Stored records:

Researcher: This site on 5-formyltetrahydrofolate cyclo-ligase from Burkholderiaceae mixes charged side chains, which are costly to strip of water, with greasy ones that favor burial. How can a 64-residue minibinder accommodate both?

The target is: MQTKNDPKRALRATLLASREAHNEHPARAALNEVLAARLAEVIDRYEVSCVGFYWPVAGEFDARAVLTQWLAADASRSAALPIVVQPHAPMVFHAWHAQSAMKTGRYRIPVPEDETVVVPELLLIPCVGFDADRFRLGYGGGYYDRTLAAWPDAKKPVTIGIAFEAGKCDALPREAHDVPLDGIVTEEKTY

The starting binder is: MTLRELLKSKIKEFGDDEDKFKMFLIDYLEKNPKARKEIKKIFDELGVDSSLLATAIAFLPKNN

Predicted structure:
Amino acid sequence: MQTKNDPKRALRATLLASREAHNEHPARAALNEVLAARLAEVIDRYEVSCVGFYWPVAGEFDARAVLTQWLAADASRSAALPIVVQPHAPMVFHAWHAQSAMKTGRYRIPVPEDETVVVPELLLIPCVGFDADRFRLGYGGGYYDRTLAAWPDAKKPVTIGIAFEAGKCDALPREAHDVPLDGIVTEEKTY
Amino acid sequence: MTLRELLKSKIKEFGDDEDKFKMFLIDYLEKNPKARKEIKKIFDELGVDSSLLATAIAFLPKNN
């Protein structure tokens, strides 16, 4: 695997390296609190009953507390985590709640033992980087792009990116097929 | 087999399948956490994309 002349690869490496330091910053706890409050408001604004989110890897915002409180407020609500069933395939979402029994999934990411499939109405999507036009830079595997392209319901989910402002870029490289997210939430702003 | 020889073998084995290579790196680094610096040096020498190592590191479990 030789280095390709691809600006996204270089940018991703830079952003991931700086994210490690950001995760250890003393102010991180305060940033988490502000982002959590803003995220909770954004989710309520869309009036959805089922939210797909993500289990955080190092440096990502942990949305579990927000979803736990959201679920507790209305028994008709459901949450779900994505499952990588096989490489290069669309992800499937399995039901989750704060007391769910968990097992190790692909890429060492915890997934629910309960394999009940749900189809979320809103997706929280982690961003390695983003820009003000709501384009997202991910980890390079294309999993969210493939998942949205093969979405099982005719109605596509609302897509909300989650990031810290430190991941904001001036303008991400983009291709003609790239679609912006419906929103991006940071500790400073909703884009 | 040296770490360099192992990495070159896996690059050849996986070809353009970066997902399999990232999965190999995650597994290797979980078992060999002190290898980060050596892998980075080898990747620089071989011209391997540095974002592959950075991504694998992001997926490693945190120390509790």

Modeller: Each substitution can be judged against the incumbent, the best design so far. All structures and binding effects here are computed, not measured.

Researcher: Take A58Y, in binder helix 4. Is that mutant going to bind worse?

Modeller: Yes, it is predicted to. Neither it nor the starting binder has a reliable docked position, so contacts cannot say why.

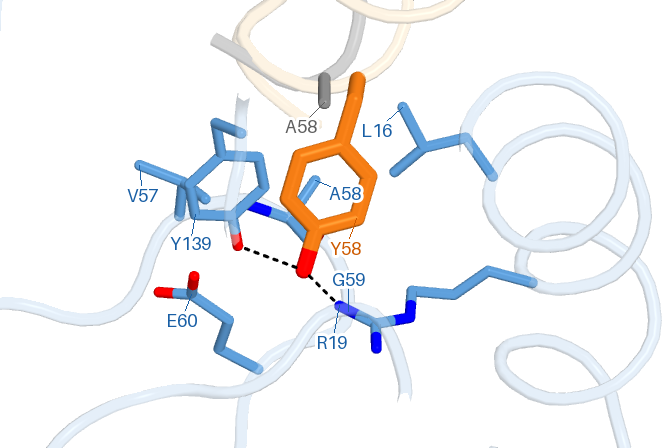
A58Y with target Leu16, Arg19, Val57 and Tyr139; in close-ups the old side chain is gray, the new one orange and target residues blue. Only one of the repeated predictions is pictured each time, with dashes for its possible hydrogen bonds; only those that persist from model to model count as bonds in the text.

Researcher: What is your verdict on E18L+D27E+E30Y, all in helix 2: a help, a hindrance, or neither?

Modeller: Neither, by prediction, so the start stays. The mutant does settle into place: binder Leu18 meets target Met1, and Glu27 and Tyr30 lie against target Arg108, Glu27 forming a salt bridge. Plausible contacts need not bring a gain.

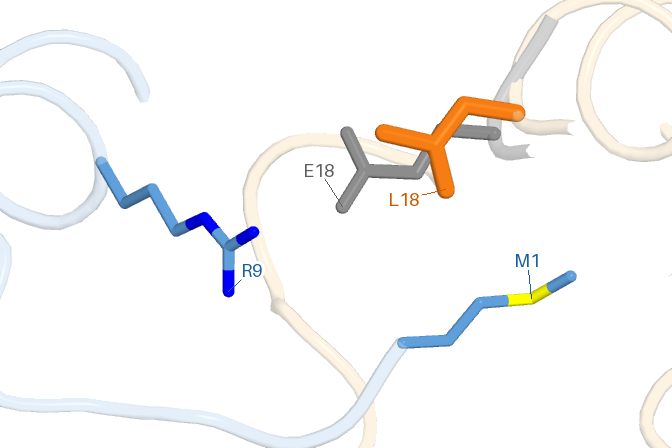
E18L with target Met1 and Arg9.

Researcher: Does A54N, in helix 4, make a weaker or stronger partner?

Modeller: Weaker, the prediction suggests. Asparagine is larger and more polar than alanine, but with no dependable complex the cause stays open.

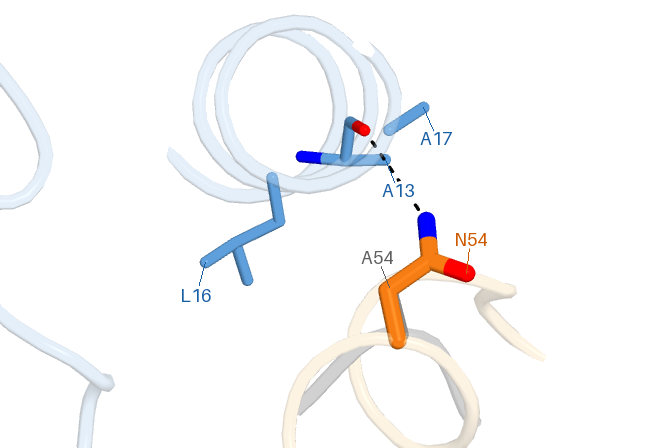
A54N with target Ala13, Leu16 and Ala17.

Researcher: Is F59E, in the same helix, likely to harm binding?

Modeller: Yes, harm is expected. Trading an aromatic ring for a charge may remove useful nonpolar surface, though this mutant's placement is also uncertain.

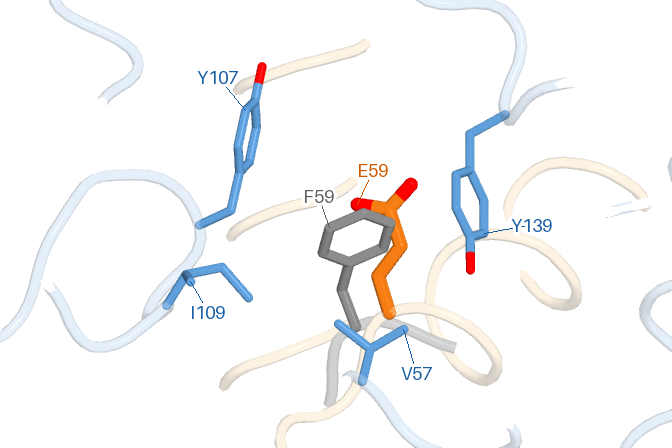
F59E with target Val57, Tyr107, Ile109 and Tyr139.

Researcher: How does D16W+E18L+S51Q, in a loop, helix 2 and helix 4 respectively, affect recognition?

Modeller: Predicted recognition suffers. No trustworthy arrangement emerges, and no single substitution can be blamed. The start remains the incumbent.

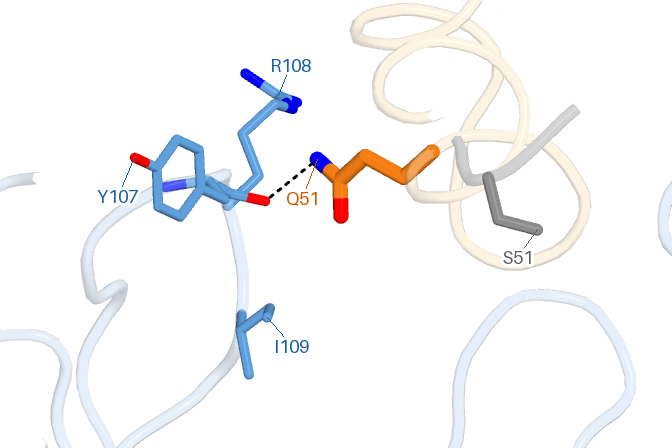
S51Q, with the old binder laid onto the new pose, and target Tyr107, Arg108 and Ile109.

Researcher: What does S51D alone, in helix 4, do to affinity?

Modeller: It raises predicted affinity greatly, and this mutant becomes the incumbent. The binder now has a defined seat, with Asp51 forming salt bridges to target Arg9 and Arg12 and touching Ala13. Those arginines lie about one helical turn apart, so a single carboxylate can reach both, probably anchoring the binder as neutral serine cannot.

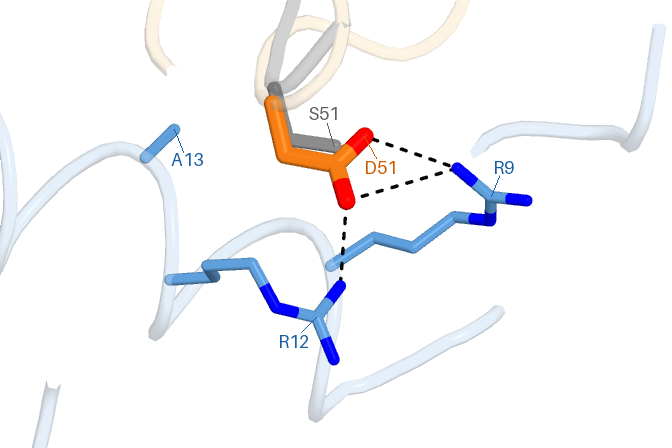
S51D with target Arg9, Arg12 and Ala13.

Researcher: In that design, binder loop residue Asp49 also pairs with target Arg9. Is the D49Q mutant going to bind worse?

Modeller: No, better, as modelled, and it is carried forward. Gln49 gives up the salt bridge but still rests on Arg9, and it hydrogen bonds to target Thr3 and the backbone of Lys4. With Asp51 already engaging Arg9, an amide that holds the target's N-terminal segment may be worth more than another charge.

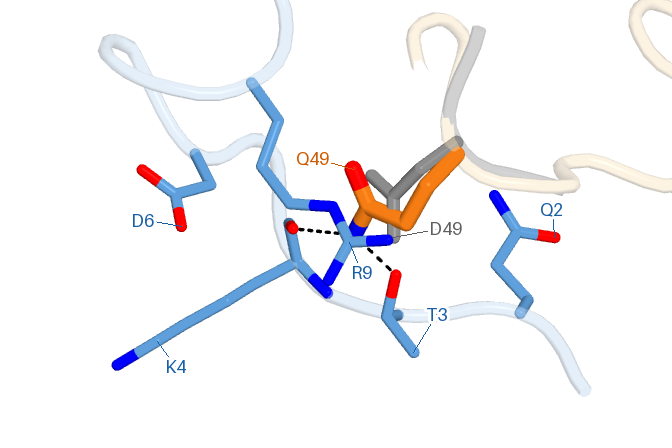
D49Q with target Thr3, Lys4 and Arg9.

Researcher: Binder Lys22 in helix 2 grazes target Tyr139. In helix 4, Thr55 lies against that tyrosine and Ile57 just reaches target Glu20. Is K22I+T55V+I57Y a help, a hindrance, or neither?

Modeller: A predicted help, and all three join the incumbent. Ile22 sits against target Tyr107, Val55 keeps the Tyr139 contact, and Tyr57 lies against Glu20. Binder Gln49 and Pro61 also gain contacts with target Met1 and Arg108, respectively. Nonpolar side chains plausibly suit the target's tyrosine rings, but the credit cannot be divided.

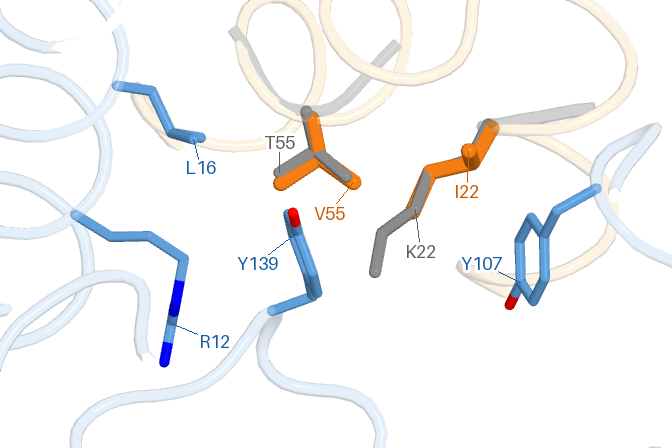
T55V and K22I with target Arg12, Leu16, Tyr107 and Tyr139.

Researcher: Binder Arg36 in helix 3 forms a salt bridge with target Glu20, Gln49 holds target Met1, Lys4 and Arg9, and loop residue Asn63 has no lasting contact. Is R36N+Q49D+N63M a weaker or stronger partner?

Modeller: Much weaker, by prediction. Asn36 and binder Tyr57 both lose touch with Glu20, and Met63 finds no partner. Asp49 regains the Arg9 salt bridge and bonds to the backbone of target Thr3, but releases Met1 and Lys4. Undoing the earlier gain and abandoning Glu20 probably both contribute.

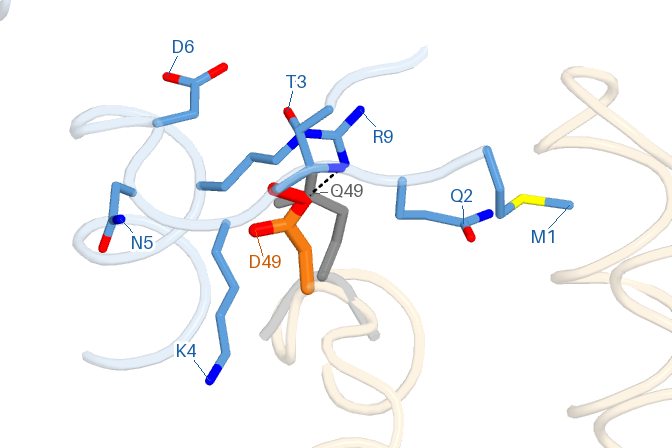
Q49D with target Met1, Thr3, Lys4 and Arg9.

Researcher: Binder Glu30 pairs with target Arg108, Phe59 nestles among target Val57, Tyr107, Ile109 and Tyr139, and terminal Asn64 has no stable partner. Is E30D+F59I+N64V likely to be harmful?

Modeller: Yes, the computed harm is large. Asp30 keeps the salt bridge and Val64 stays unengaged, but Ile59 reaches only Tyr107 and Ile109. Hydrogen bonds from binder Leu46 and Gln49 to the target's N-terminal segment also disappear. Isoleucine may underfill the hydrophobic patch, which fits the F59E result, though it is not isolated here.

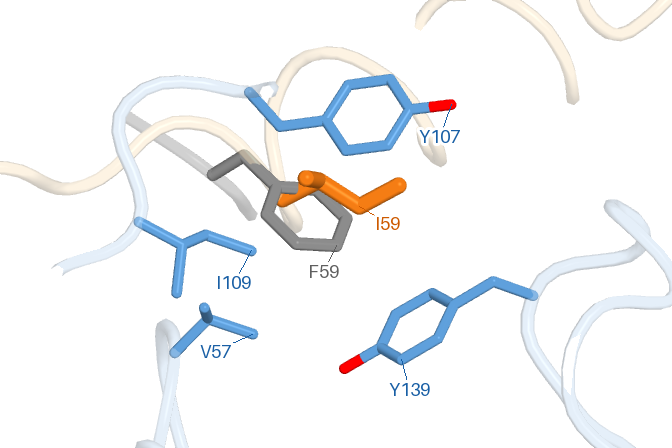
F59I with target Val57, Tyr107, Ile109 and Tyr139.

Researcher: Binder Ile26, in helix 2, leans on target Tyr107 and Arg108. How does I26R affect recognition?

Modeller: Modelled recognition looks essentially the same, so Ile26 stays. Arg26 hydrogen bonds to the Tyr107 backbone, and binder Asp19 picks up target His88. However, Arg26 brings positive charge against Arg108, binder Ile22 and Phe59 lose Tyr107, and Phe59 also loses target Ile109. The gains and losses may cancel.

REQUIRED WORK: Filter the entries down to the lines with the word "cannot" in them, and copy those lines.

WRITTEN SOLUTION:
Modeller: Yes, it is predicted to. Neither it nor the starting binder has a reliable docked position, so contacts cannot say why.
Modeller: It raises predicted affinity greatly, and this mutant becomes the incumbent. The binder now has a defined seat, with Asp51 forming salt bridges to target Arg9 and Arg12 and touching Ala13. Those arginines lie about one helical turn apart, so a single carboxylate can reach both, probably anchoring the binder as neutral serine cannot.
Modeller: A predicted help, and all three join the incumbent. Ile22 sits against target Tyr107, Val55 keeps the Tyr139 contact, and Tyr57 lies against Glu20. Binder Gln49 and Pro61 also gain contacts with target Met1 and Arg108, respectively. Nonpolar side chains plausibly suit the target's tyrosine rings, but the credit cannot be divided.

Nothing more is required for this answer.